Solution Architecture
The architecture of the solution is illustrated in Figure 1 below.
- A caller initiates an inbound call.
- An Amazon Connect contact flow utilizes a Get customer input block powered by an Amazon Lex bot to prompt the caller for numerical data.
- The Amazon Lex bot triggers the Lambda function dev-encryption-core-EncryptFn.
- This Lambda function employs the AWS Encryption SDK to encrypt the caller’s plaintext data.
- The AWS Encryption SDK retrieves encryption keys from AWS Key Management Service (AWS KMS).
- The caller’s data is encrypted using the AWS KMS keys.
- The Lambda function appends the encrypted data to the Amazon Lex bot session attributes.
- Finally, Amazon Lex sends the fully encrypted data back to Amazon Connect.
Overview of a Contact Flow
The contact flow comprises two main steps, as depicted in Figure 2:
- The first numerical data (an encrypted credit card number) is stored in the contact attributes.
- The second numerical data (an encrypted zip code) is also stored in the contact attributes.
Prerequisites
This solution leverages several AWS services, including:
- Amazon Connect
- AWS Identity and Access Management (IAM)
- AWS Key Management Service (AWS KMS)
- AWS Lambda
- Amazon Lex
In addition, ensure the following are installed on your local machine:
- Git
- Node and NPM (14.x or higher)
- TypeScript
- AWS Cloud Development Kit (AWS CDK) 2.0 or higher
To implement the solution, you must first set up an Amazon Connect instance.

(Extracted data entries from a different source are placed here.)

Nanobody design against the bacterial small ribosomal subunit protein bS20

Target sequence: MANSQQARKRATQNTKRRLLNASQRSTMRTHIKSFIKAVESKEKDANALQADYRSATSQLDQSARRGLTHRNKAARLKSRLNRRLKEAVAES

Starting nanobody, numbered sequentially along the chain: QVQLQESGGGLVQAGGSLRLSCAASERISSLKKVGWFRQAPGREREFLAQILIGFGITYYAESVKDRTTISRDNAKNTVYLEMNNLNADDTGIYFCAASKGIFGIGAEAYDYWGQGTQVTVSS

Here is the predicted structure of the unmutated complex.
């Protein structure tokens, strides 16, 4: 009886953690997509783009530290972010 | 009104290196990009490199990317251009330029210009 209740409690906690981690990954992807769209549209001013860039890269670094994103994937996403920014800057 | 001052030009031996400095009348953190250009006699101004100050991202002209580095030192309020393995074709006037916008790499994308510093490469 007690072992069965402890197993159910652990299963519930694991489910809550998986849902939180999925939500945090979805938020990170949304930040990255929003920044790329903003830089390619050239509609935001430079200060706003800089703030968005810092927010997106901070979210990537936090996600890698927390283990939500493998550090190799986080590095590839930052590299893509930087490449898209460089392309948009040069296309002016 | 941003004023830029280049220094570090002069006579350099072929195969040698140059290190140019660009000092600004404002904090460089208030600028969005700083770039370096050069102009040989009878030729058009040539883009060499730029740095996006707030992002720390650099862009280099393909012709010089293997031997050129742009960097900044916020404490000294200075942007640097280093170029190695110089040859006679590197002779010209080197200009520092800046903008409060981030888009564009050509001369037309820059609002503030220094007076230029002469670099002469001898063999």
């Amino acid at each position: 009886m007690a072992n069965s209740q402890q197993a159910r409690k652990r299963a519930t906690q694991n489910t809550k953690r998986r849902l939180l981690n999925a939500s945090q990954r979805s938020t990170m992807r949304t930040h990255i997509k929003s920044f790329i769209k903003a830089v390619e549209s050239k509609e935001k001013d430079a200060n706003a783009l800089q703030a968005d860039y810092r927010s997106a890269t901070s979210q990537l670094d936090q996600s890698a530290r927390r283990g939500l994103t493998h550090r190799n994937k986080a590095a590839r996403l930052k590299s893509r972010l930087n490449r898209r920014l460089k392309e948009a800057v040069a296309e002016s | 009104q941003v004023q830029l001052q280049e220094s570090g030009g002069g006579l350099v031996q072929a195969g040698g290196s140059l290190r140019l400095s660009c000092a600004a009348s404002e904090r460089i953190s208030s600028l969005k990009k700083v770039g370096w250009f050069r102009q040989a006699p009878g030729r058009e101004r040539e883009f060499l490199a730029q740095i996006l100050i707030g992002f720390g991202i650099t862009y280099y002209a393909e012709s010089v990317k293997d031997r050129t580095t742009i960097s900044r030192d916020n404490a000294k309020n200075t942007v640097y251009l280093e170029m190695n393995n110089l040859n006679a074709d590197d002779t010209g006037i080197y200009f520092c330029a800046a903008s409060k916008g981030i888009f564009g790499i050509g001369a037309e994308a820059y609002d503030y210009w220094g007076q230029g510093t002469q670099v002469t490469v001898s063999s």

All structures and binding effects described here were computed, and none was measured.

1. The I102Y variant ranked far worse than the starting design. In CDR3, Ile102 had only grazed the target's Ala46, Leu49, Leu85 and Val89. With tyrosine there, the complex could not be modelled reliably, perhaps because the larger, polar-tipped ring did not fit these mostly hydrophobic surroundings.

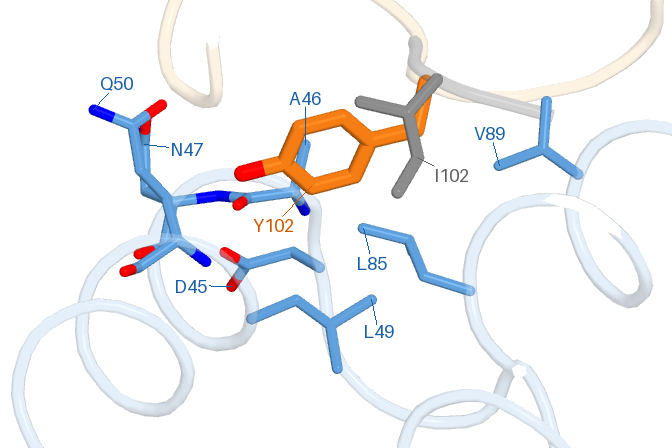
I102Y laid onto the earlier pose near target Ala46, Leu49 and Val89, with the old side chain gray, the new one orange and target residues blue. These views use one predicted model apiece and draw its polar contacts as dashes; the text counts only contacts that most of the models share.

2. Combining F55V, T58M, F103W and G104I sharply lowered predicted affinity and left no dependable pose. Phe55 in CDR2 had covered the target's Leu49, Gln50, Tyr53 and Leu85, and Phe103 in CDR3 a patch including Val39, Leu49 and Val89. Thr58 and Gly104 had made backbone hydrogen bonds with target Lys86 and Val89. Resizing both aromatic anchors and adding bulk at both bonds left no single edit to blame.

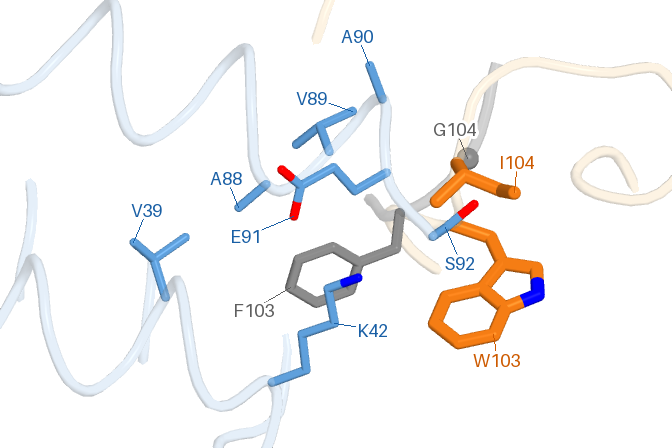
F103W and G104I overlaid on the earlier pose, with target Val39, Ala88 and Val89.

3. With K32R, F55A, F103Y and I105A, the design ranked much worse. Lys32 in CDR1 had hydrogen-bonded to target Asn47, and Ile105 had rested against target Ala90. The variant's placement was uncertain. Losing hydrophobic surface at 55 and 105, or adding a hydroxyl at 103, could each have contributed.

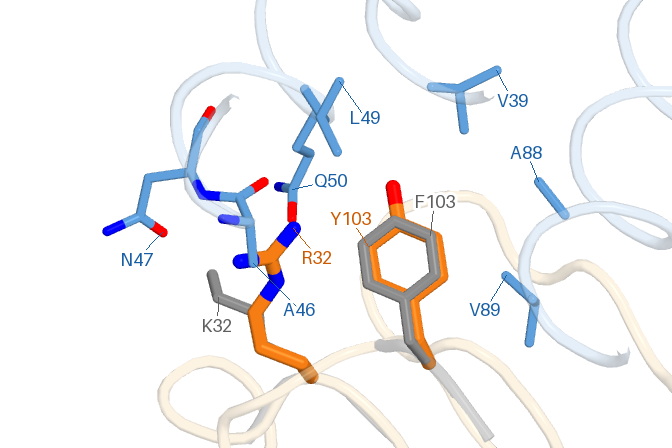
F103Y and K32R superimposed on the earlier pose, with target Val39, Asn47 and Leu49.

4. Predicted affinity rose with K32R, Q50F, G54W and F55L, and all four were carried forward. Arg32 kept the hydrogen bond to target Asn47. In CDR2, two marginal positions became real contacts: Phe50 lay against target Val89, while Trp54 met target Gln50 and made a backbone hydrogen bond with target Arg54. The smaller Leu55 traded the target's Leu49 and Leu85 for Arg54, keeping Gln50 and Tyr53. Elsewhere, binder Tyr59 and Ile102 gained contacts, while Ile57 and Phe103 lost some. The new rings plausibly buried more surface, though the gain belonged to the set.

For guidance on creating an Amazon Connect instance, please check this excellent resource here.
Solution Procedures
The procedure includes the following steps:
- Clone the project or download the solution zip file.
- Create the necessary AWS resources for encryption and decryption.
- Configure the Amazon Lex bot within Amazon Connect.
- Create the contact flow in Amazon Connect.
- Validate the solution.
- Decrypt the collected data.
To clone or download the solution:
- Access the GitHub repository.
- Clone or download the solution files to your local machine.
The downloaded file contains all the artifacts required for deployment.
For creating AWS resources needed for encryption and decryption:
- Navigate to the project’s root directory using the command line.
- Execute npm install.
- Run npm run build to transpile TypeScript to JavaScript and package the code along with its dependencies for deployment to AWS.
- Execute cdk deploy CoreStack.
Continue with the steps to configure the Amazon Lex bot in your Amazon Connect instance, and you will have a fully functional solution for encrypting sensitive voice input.